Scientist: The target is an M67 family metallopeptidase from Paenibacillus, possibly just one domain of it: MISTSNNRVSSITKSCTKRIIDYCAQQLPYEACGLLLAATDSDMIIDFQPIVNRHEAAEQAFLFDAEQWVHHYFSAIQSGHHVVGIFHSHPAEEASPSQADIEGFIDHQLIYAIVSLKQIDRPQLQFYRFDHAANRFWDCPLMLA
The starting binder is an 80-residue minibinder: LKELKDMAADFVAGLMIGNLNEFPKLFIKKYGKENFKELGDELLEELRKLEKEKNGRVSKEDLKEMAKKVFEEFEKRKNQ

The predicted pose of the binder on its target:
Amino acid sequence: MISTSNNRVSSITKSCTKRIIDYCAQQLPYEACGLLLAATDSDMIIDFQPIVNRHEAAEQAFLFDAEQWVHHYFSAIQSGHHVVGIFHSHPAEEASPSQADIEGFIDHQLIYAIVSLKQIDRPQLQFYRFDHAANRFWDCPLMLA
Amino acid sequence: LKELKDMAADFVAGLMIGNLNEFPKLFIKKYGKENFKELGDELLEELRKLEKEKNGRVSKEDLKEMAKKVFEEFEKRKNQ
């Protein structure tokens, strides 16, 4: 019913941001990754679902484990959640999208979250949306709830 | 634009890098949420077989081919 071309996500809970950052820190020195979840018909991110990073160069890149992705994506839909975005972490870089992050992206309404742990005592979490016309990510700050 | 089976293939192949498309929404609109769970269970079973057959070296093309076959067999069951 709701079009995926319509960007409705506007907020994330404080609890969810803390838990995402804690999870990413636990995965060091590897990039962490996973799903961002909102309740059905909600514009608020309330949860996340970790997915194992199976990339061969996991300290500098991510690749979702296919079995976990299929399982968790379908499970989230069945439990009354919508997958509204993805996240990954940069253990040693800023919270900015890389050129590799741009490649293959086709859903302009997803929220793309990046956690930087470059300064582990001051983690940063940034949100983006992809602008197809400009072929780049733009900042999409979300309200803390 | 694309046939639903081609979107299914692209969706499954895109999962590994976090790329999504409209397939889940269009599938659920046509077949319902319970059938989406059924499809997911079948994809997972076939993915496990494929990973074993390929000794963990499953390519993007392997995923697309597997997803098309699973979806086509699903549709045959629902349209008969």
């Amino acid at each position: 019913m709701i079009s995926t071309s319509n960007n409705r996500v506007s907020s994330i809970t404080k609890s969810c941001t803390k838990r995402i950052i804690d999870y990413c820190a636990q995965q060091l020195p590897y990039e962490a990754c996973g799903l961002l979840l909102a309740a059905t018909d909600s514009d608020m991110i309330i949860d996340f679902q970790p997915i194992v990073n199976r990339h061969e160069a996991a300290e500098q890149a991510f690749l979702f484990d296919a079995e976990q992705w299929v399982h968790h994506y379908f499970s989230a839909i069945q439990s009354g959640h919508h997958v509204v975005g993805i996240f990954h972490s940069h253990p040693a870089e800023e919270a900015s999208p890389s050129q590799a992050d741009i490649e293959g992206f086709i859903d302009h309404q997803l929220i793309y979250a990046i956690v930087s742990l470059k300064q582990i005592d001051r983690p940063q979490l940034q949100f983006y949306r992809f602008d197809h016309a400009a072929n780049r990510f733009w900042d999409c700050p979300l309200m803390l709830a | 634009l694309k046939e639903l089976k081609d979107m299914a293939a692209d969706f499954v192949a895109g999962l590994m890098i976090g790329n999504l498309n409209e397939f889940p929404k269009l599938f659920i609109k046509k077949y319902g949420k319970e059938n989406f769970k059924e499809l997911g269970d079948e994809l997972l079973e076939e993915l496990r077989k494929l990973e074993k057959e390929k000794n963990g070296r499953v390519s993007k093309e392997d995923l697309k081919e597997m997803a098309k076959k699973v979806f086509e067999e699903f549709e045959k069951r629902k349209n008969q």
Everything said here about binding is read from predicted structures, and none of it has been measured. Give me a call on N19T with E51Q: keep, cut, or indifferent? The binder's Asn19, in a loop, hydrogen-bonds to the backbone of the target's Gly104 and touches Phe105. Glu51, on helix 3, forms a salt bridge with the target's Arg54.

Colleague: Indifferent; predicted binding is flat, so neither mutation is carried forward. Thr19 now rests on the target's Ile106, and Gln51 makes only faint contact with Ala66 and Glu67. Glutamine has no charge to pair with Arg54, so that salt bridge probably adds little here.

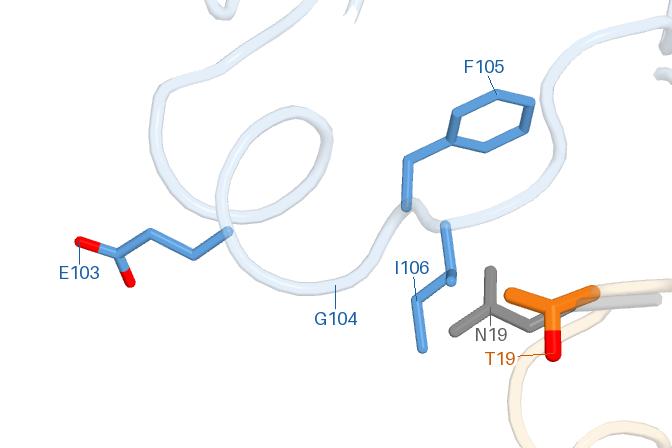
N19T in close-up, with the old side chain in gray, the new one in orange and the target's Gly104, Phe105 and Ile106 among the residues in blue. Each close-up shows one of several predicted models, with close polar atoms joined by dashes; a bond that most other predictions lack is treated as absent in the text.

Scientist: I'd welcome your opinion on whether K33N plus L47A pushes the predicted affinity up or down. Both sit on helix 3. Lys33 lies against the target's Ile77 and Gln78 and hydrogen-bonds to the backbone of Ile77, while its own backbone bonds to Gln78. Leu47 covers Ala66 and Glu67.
--------
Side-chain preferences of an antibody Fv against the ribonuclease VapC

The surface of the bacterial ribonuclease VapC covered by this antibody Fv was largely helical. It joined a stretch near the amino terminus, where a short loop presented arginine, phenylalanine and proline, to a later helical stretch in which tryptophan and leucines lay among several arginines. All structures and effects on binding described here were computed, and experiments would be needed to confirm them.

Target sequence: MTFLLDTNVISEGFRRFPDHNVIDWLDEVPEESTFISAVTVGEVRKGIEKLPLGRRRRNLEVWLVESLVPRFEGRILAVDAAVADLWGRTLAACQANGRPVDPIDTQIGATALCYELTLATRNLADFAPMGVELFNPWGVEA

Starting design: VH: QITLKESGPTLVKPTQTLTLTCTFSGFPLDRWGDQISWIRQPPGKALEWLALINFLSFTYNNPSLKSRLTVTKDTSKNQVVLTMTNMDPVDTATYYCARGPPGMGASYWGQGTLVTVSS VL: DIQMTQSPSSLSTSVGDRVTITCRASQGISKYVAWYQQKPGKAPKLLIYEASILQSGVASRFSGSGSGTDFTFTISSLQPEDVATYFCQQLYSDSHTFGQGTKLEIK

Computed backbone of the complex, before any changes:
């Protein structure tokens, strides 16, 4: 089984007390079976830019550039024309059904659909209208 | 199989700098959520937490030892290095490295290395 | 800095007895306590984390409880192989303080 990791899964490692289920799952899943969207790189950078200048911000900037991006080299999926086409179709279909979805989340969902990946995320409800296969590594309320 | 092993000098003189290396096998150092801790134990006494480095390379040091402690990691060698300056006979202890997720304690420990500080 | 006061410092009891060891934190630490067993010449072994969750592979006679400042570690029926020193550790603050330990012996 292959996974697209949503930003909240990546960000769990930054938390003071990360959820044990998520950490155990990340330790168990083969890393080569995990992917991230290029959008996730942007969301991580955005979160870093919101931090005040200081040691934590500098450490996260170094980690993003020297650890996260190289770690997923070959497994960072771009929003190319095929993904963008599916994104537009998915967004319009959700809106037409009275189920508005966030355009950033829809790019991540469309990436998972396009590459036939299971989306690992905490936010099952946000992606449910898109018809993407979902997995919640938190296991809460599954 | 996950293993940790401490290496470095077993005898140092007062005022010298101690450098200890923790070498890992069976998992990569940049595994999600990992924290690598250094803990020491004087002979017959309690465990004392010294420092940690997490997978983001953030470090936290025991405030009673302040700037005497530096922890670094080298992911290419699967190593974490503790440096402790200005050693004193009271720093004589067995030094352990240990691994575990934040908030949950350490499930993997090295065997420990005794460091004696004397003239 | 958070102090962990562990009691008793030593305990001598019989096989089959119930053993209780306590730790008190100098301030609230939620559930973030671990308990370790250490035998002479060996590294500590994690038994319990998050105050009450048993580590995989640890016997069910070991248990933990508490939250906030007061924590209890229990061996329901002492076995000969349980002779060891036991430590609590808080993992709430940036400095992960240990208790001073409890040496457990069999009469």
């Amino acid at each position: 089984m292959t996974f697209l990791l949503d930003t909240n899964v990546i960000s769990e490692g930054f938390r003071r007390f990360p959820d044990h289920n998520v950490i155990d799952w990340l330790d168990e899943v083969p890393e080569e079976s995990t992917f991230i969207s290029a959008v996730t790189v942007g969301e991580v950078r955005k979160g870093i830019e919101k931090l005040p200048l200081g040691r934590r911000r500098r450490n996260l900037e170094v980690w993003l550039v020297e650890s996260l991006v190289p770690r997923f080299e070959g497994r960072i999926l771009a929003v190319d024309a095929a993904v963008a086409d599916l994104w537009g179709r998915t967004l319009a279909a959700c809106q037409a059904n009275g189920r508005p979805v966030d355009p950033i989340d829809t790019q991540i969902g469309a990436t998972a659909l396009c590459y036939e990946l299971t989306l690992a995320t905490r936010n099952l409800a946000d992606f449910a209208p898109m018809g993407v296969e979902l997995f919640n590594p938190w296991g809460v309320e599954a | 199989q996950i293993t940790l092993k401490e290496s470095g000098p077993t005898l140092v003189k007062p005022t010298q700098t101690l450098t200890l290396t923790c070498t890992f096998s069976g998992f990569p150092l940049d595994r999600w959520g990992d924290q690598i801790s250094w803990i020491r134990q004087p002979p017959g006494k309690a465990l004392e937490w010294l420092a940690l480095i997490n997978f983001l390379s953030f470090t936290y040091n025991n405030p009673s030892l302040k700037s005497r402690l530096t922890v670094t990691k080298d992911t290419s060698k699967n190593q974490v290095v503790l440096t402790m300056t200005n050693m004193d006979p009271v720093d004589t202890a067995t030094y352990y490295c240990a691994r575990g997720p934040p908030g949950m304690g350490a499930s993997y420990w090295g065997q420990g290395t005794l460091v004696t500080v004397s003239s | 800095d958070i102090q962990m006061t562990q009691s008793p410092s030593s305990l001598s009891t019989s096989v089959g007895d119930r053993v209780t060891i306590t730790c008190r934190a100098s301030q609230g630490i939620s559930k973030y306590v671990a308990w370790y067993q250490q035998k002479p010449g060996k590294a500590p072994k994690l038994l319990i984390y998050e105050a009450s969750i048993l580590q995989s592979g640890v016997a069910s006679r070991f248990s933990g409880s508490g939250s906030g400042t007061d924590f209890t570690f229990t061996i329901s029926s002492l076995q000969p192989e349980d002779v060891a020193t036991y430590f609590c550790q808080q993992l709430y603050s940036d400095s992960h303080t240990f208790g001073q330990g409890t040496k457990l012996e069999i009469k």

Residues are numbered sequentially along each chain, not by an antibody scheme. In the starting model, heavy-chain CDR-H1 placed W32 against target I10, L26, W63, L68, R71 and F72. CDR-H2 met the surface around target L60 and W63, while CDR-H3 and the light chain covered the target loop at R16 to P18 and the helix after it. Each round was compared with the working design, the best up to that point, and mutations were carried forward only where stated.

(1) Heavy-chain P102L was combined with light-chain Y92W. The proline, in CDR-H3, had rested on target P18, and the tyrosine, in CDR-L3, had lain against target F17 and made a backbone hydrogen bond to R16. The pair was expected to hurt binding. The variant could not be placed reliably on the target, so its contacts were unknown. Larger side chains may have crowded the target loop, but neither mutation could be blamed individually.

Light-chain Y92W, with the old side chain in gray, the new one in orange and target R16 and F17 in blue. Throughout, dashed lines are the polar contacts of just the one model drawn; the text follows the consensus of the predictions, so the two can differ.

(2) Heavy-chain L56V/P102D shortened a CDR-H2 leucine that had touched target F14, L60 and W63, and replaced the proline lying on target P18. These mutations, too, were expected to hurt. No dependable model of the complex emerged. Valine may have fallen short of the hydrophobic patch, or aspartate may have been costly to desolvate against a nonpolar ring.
--------
Count how many lines in the entries contain "MISTSNNRVSSITKSCTKRIIDYCAQQLPYEACGLLLAATDSDMIIDFQPIVNRHEAAEQAFLFDAEQWVHHYFSAIQSGHHVVGIFHSHPAEEASPSQADIEGFIDHQLIYAIVSLKQIDRPQLQFYRFDHAANRFWDCPLMLA", then state that number alone.

2